The “Nvidia-backed” angle
ForkLog describes Starcloud as “supported by Nvidia.”
Tom’s Hardware adds color: it calls Starcloud a Redmond-based company in Nvidia’s Inception program, and describes Starcloud partnering with Crusoe for space-based, solar-powered AI compute—planning H100 GPU deployments in space and broader orbital computing ambitions.
ForkLog also notes Starcloud sent Starcloud-1 into orbit with an Nvidia H100, positioning it as a meaningful proof-of-concept.
That matters because it suggests Starcloud’s “mine Bitcoin in orbit” claim is an extension of an existing orbital-compute roadmap—not a random meme.
The real challenges
Even if the idea is cool, there are serious barriers.
1) Launch costs and payload economics
Getting anything into orbit is expensive. Starcloud’s own long-term viability hinges on launch costs continuing to fall. ForkLog notes that Starcloud’s plans depend heavily on SpaceX Starship and cheaper heavy-lift launches.
TIME also emphasizes that launch expenses are the big upfront hurdle for space-based data centers, even if operating energy becomes “free” once deployed.
2) Cooling is hard in practice
Space is cold, but you can’t rely on air to carry heat away. You need radiators and careful thermal design. TIME describes radiators and orbit selection as core design choices.
3) Radiation and hardware failures
Electronics in orbit face radiation risk. Yahoo Tech mentions Johnston said one of the GPUs on a Starcloud satellite failed (and was unresponsive before launch), highlighting how unforgiving this environment can be.
4) Maintenance is basically impossible (for now)
If a miner fails in Texas, you swap it. If it fails in orbit, you don’t. That pushes the whole model toward redundancy and “throwaway” hardware economics.

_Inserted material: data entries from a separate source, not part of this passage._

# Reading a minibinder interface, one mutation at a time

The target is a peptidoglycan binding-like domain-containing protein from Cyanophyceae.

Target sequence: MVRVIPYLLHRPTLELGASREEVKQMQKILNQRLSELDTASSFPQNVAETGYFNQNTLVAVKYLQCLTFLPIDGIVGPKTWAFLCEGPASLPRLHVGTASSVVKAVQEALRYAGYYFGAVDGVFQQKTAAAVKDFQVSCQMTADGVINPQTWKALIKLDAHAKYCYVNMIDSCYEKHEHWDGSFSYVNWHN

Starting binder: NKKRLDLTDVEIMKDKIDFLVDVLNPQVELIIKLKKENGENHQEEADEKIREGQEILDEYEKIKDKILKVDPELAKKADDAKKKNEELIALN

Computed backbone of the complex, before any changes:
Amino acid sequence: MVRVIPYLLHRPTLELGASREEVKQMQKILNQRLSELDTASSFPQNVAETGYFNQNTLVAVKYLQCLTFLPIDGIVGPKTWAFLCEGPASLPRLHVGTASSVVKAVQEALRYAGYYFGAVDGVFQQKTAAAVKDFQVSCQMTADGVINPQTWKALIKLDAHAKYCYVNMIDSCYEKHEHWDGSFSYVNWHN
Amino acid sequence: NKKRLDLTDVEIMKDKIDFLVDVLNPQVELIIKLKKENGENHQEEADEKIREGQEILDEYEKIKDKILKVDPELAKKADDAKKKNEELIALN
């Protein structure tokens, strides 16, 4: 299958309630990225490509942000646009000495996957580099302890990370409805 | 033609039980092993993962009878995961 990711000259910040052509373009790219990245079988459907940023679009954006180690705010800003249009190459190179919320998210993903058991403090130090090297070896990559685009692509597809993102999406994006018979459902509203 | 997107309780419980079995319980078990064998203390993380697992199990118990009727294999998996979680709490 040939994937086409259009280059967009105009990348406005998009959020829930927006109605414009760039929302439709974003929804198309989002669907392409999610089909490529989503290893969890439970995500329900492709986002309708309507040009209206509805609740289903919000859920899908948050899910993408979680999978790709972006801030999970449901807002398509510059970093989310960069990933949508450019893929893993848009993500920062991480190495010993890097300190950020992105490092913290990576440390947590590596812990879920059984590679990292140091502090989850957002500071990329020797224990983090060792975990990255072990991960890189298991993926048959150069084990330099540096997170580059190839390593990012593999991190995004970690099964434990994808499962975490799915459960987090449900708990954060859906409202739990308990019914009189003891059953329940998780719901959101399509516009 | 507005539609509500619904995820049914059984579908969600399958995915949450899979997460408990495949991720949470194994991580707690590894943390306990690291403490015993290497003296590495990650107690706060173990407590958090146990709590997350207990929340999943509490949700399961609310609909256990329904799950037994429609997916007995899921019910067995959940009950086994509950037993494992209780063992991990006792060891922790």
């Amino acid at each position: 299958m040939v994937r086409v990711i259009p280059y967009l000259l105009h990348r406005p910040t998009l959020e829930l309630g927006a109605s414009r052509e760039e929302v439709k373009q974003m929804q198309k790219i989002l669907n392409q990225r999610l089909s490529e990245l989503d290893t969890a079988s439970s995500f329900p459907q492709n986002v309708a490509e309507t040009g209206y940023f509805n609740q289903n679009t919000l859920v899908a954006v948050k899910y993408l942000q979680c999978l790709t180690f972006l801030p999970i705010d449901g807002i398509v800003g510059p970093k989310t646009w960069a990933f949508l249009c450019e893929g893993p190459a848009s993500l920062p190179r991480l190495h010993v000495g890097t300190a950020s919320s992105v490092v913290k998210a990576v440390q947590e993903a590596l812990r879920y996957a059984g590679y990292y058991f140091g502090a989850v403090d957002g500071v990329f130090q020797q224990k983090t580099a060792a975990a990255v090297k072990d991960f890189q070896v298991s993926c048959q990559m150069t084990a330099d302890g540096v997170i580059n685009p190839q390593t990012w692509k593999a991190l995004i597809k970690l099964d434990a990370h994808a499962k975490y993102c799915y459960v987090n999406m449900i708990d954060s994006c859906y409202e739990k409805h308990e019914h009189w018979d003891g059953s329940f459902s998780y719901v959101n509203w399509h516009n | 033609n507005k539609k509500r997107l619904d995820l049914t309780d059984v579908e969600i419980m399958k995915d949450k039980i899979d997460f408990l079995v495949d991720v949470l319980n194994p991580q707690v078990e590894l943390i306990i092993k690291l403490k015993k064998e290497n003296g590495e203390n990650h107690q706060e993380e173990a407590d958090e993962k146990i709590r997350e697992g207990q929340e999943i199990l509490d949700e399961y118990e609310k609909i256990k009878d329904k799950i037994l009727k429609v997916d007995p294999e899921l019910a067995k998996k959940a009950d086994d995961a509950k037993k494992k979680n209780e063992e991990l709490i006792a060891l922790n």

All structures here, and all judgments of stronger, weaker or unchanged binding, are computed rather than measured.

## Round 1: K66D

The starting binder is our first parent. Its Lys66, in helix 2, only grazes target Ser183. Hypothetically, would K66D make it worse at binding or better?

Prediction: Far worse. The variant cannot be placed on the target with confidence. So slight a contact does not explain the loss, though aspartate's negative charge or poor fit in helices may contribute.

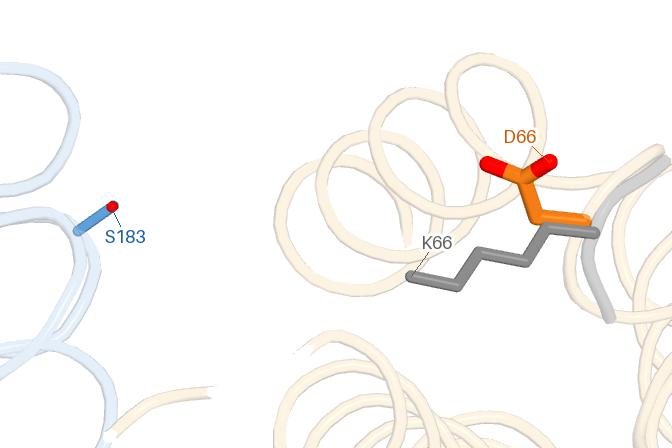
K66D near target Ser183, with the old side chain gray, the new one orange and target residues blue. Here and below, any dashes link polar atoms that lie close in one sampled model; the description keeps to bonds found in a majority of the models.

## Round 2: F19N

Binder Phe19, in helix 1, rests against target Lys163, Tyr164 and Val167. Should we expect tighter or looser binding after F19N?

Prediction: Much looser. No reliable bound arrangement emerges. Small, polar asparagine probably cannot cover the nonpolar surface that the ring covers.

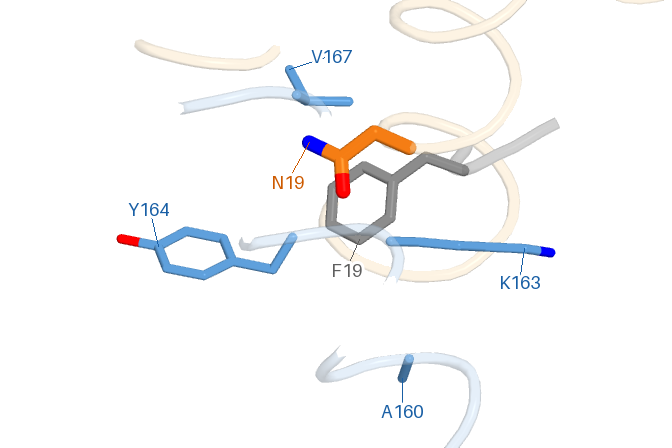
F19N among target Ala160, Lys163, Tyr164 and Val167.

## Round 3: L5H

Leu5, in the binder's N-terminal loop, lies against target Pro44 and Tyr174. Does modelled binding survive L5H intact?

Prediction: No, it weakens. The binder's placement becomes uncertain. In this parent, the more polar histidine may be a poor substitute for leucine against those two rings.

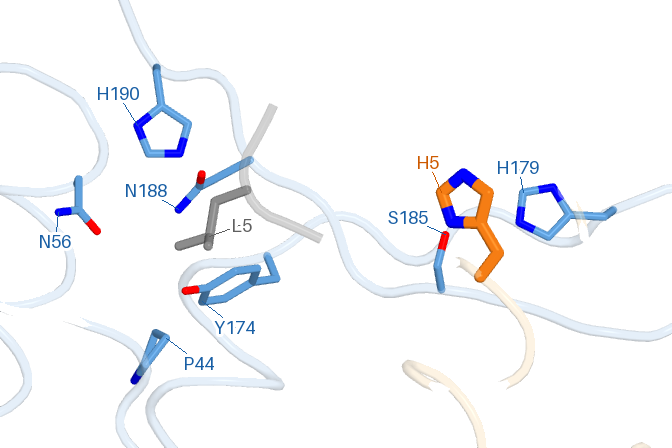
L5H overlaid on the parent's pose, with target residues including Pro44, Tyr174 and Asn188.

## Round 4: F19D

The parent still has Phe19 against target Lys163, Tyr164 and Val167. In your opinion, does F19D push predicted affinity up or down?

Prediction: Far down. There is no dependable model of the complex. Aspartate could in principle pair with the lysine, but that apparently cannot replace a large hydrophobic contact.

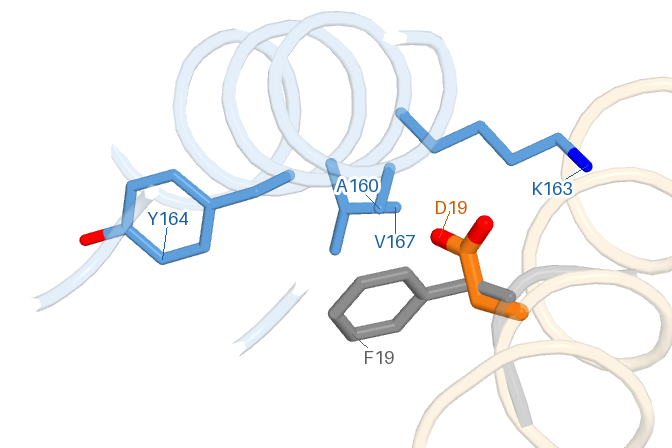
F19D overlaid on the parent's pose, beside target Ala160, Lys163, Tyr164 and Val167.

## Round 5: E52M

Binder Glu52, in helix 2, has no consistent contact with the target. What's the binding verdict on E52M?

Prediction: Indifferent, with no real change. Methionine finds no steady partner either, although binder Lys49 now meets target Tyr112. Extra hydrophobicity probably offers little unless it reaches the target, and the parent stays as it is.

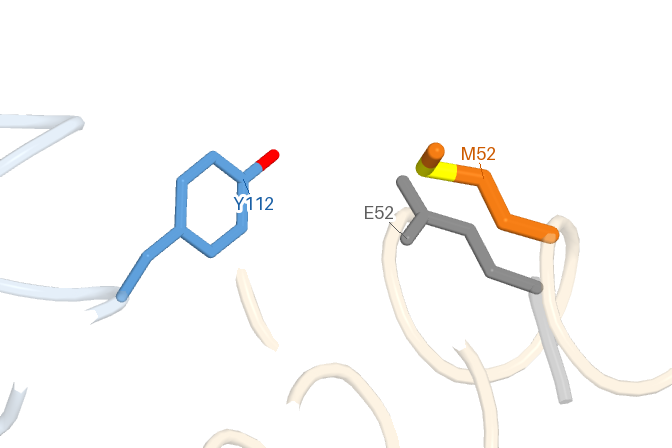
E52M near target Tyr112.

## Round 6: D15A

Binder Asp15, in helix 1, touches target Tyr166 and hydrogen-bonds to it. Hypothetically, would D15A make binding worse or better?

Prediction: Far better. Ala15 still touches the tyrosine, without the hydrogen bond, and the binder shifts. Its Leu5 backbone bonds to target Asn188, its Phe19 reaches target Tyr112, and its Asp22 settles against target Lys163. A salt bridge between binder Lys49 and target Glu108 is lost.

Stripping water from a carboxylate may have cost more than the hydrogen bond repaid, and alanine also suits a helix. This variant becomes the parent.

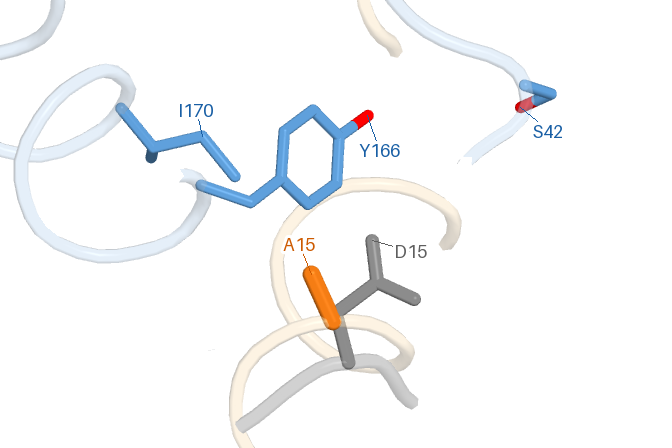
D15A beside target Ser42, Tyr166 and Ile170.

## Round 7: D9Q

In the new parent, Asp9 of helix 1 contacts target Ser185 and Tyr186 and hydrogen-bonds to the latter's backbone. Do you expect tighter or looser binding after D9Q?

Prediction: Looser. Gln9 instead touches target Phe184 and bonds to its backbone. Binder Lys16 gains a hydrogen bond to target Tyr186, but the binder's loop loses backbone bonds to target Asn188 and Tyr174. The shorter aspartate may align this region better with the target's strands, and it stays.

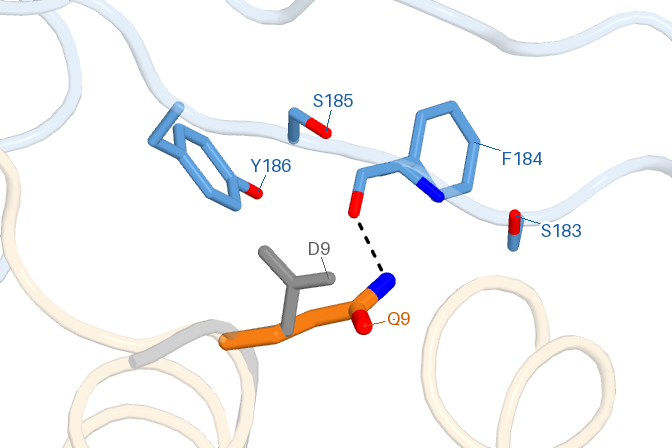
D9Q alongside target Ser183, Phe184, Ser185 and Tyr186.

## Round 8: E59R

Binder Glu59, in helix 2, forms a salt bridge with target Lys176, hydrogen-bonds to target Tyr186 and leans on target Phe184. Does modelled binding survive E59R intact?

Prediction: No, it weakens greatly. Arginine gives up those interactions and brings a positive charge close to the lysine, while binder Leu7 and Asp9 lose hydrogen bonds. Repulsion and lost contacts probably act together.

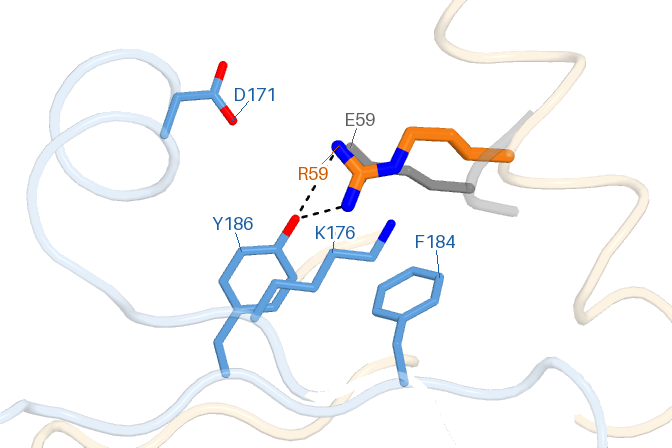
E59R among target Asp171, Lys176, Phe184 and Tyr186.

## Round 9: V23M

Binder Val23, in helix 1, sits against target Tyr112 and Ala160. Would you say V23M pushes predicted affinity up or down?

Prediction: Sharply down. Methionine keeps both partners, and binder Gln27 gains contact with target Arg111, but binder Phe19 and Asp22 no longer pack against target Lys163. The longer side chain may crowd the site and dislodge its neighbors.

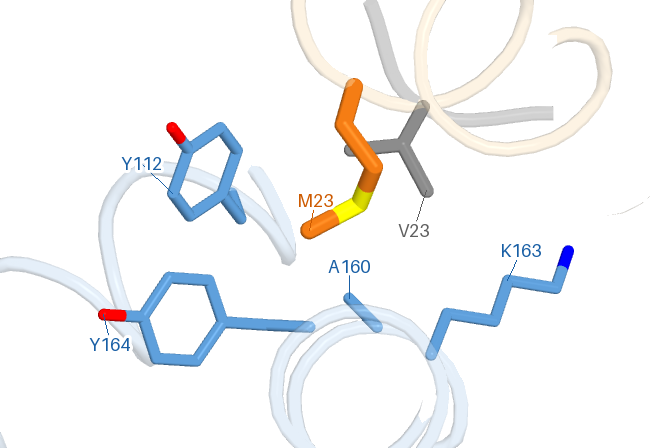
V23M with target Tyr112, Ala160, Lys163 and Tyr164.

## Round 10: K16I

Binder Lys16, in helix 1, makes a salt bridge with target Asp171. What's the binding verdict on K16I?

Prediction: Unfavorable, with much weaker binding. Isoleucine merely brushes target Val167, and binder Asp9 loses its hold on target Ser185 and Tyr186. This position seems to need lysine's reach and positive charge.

5) Orbital debris and regulatory scrutiny
Launching thousands (or tens of thousands) of satellites raises debris and coordination risks. TIME warns about the growing congestion in low Earth orbit and the potential for cascade collision scenarios (Kessler Effect).
Meanwhile, the FCC constellation filing implies Starcloud is thinking huge—88,000 satellites is not a small experiment.
Competitors and “space mining” as a broader theme
Starcloud isn’t the only group talking about bitcoin mining beyond Earth. ForkLog points to another startup, Intercosmic Energy, which claims a mission around satellites taking on “decentralized issuance” functions for bitcoin—though ForkLog notes it has not realized plans yet.
Yahoo Tech also mentions Intercosmic Energy as another company working on bitcoin mining in space.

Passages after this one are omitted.